== Material provided ==
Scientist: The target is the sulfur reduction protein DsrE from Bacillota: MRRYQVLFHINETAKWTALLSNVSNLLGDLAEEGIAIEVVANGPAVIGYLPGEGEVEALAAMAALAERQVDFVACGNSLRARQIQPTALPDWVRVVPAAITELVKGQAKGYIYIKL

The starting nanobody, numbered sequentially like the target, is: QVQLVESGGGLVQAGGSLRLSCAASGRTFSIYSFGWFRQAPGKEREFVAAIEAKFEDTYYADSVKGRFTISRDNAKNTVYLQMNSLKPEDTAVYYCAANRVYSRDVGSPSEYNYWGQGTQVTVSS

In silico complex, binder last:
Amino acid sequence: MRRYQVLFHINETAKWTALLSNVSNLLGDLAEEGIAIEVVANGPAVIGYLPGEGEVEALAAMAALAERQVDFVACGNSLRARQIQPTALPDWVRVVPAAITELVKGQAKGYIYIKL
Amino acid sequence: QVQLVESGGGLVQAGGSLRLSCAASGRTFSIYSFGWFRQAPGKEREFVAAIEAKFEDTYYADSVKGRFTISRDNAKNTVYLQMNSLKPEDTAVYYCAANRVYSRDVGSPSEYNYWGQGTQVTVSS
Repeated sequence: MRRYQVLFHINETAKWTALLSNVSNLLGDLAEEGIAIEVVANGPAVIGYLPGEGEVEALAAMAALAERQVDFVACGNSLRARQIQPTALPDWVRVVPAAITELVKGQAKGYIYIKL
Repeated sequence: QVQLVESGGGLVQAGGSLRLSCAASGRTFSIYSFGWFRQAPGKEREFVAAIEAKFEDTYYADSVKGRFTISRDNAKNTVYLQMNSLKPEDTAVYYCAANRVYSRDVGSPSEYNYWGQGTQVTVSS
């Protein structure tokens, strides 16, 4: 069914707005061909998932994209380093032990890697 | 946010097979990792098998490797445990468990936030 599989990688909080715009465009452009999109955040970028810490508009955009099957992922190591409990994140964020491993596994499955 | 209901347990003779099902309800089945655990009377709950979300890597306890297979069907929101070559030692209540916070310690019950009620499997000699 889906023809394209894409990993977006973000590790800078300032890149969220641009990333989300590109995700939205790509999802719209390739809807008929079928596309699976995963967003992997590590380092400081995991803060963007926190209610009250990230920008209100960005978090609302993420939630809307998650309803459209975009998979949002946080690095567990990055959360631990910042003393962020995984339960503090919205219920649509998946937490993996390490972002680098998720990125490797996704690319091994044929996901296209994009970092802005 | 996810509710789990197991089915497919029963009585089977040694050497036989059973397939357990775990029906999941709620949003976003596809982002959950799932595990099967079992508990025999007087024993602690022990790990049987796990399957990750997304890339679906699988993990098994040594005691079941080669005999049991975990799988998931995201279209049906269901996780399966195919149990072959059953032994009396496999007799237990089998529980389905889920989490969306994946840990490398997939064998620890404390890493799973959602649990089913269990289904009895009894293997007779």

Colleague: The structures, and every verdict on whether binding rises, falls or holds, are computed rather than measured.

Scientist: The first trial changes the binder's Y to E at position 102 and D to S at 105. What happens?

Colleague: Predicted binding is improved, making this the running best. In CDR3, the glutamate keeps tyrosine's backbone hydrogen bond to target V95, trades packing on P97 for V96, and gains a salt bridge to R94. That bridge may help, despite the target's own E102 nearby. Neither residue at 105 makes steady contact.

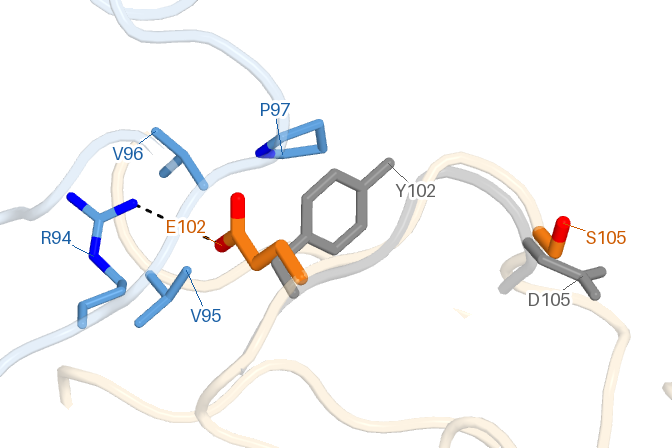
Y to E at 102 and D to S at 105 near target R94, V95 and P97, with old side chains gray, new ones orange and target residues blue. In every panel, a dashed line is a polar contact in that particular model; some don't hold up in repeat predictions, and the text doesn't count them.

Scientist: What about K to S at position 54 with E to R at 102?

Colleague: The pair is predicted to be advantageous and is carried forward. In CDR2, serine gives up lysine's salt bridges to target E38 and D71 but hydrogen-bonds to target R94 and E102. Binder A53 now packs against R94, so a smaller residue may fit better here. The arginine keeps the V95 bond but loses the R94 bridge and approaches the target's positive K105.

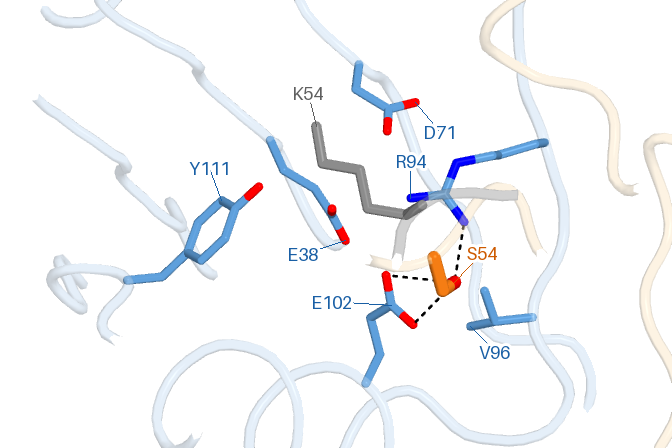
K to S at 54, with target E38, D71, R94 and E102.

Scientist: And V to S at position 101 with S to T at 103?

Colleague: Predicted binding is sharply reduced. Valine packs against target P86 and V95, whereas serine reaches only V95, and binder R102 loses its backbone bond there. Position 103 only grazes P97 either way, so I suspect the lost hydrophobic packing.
===
■ **Task directions**: Determine the number of lines in the data above that include the word "loses", then answer with that number alone.

■ **Result of the task**: 2